§ What is required: Pull out every line below that holds the word "nanobody".
··· Working data
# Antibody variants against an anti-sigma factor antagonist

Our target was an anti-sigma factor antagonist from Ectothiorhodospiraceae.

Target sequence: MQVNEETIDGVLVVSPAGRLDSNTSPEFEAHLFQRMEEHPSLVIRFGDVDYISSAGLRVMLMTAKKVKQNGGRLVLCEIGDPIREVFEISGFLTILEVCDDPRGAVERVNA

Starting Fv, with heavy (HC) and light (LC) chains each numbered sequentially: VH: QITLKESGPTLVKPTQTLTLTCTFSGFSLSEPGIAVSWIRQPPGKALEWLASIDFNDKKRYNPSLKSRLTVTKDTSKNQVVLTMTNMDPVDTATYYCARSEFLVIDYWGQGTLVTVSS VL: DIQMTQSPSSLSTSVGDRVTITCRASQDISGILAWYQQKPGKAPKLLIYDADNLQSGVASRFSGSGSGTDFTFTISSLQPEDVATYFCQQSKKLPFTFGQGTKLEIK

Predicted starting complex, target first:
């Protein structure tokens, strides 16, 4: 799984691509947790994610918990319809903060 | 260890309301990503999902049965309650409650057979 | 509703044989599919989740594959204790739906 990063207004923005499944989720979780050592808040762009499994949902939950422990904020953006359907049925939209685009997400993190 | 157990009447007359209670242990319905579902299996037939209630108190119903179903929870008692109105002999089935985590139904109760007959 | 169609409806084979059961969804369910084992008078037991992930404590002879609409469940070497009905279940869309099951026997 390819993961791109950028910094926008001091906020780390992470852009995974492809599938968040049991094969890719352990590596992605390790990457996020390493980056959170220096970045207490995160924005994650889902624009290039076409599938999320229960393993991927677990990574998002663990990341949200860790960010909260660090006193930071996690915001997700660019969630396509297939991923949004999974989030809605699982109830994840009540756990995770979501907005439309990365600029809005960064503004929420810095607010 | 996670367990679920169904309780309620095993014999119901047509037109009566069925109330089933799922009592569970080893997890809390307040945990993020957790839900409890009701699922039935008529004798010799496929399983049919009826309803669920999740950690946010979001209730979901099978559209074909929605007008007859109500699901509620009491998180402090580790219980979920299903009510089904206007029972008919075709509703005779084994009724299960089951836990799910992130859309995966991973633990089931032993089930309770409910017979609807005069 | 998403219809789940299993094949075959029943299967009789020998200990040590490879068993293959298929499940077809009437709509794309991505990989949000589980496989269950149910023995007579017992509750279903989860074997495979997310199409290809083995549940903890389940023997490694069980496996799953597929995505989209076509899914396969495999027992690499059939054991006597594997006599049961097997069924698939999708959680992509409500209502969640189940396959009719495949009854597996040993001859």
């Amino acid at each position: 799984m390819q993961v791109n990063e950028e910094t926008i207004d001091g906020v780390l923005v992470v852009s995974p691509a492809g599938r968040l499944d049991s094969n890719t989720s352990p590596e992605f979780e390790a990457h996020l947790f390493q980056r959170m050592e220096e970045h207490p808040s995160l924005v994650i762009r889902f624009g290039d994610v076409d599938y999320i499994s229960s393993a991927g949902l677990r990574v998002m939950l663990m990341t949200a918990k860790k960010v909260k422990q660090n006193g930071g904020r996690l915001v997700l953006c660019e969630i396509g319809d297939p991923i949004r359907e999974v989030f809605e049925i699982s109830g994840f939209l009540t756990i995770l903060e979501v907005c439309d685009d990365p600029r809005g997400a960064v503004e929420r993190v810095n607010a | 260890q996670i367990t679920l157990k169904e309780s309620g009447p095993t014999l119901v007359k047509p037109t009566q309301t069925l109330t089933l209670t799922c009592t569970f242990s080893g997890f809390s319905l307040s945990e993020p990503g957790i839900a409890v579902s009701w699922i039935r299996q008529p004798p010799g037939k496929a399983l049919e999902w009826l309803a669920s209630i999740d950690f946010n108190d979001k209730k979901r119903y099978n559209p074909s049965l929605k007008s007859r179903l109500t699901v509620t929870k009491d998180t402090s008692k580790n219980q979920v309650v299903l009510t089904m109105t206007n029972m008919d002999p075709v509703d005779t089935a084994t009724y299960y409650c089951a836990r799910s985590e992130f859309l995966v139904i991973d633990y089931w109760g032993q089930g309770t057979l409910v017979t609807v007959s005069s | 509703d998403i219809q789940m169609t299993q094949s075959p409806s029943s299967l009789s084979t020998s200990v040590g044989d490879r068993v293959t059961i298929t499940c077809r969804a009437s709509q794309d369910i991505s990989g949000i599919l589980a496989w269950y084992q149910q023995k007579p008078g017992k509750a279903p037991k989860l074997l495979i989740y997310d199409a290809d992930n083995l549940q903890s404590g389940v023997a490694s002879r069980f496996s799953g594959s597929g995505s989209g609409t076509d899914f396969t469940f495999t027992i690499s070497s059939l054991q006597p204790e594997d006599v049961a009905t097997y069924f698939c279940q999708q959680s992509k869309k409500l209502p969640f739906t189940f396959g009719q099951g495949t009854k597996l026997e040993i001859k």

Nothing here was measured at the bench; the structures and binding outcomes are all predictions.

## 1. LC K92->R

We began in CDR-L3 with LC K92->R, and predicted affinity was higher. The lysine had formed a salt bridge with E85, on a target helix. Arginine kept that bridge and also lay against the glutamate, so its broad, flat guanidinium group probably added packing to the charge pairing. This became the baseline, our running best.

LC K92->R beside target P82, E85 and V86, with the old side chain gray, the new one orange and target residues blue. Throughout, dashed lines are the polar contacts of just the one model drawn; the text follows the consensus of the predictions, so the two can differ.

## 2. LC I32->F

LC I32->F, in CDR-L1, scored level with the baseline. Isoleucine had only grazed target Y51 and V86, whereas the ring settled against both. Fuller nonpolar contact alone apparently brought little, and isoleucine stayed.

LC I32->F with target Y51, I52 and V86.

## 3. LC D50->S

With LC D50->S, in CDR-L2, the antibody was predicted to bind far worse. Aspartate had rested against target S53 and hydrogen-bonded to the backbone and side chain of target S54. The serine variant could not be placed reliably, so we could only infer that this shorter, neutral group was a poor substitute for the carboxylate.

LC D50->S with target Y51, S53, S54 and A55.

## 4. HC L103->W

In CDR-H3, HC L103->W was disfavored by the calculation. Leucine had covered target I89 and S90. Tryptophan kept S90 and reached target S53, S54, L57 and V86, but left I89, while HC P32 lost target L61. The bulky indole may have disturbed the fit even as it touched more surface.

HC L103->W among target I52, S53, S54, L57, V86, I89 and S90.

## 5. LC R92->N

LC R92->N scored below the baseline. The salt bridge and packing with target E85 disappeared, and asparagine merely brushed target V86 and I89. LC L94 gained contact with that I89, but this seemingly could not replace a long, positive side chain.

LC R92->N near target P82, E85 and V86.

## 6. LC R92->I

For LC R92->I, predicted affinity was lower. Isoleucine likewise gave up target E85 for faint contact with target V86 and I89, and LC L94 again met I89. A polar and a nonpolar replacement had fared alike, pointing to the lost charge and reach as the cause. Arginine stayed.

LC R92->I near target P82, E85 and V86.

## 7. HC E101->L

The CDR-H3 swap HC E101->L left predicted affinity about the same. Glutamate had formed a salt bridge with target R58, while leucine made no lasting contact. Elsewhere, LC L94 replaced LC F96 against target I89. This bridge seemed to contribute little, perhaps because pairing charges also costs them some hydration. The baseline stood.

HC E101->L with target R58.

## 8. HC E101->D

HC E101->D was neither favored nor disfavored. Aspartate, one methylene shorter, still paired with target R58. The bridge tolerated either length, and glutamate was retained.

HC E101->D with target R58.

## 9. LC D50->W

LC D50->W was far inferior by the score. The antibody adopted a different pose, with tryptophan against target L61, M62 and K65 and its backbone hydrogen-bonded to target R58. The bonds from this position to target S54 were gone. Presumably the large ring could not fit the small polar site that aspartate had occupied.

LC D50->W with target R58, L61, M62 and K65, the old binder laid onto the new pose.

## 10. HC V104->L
······
··· Working data
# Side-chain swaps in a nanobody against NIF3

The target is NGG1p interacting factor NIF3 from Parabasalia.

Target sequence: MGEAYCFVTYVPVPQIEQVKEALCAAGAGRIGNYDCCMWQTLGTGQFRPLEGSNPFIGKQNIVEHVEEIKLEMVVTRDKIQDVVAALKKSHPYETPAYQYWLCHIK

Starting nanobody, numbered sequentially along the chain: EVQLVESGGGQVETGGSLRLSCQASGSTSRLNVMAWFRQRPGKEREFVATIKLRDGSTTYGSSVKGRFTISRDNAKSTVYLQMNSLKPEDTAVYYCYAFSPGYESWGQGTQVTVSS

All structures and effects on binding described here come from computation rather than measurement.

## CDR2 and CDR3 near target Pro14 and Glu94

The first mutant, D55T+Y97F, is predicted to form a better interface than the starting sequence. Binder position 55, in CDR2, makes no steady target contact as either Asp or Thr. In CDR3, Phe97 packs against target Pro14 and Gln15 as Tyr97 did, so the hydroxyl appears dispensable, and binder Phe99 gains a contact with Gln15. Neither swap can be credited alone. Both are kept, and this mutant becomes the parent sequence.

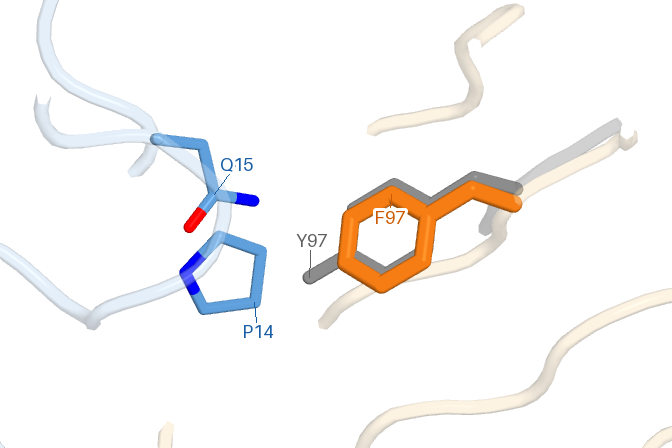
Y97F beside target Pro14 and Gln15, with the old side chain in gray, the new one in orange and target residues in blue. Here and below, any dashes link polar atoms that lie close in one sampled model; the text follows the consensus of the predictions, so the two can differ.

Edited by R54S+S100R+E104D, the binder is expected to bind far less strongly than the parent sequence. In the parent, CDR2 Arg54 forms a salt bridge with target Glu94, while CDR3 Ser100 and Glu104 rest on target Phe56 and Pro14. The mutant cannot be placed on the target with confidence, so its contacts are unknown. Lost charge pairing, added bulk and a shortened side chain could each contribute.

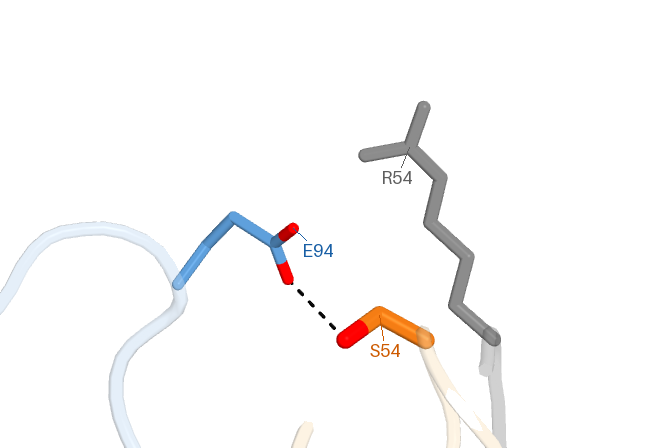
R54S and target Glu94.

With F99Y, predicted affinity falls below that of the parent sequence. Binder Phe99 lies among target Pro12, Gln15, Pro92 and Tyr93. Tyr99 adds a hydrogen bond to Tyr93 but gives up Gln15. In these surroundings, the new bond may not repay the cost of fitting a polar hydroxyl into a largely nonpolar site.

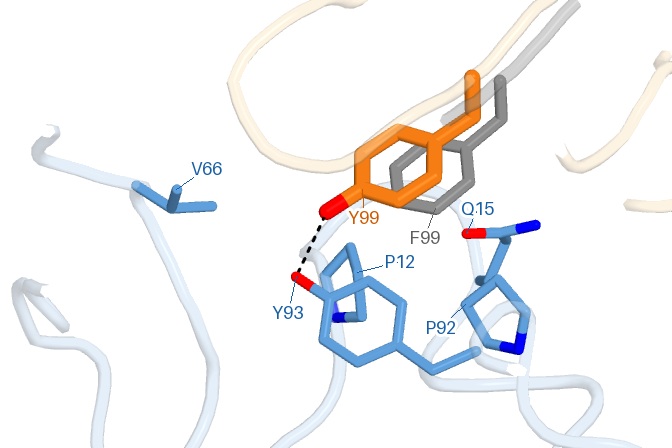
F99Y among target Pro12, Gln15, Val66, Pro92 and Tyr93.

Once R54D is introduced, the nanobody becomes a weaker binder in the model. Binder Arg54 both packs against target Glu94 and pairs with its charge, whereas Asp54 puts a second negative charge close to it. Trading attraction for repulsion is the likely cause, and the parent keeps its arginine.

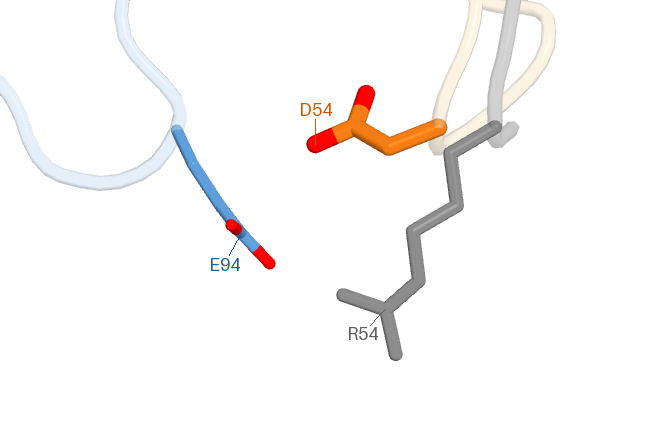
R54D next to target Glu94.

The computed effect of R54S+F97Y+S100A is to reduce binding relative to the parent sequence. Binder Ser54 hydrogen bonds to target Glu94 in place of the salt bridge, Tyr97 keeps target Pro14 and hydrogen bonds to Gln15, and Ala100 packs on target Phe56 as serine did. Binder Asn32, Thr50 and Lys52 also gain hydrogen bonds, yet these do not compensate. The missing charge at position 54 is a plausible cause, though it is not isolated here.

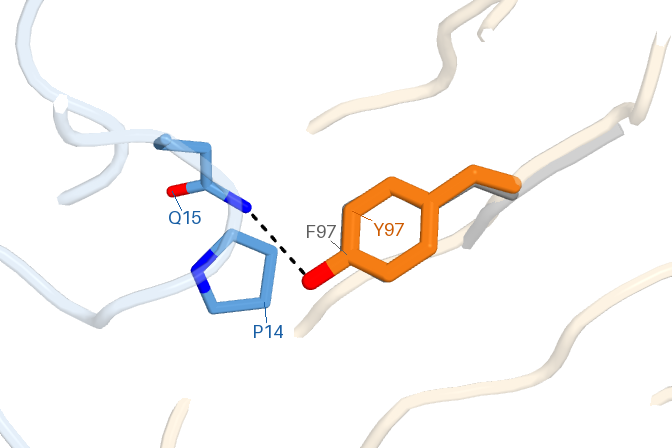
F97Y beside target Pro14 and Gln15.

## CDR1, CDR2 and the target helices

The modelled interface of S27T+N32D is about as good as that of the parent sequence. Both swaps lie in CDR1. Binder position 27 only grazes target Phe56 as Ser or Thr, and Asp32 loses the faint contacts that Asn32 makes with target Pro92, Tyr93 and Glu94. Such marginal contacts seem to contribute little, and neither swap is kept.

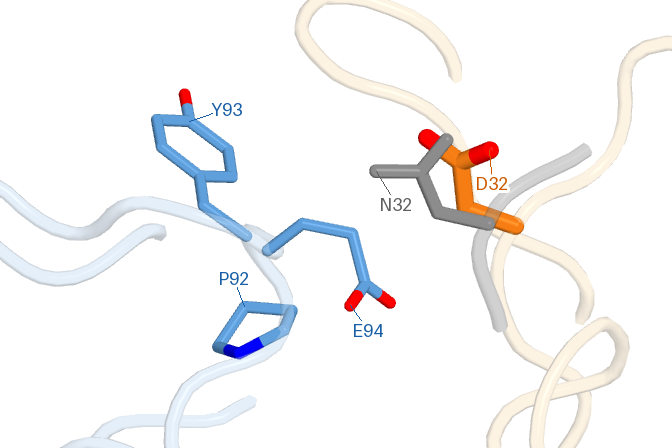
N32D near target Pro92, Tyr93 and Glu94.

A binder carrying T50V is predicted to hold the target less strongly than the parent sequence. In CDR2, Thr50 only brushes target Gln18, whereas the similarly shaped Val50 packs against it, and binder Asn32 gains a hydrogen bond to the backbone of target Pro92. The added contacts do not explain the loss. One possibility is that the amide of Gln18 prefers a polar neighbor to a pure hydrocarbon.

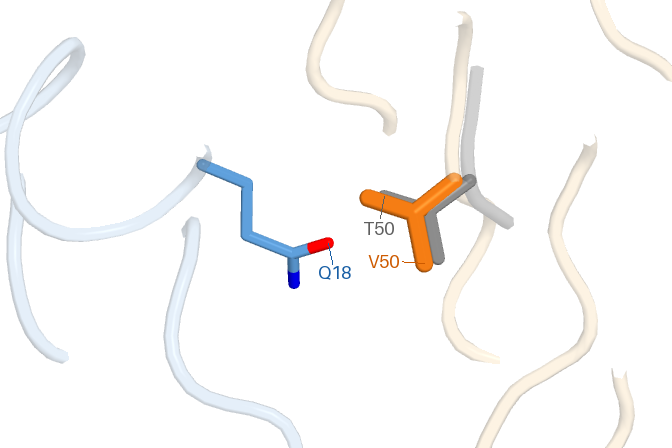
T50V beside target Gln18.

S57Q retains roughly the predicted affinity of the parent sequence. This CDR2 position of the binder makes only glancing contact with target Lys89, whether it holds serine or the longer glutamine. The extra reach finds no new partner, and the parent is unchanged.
······
§ Written solution:
# Side-chain swaps in a nanobody against NIF3
Starting nanobody, numbered sequentially along the chain: EVQLVESGGGQVETGGSLRLSCQASGSTSRLNVMAWFRQRPGKEREFVATIKLRDGSTTYGSSVKGRFTISRDNAKSTVYLQMNSLKPEDTAVYYCYAFSPGYESWGQGTQVTVSS
Once R54D is introduced, the nanobody becomes a weaker binder in the model. Binder Arg54 both packs against target Glu94 and pairs with its charge, whereas Asp54 puts a second negative charge close to it. Trading attraction for repulsion is the likely cause, and the parent keeps its arginine.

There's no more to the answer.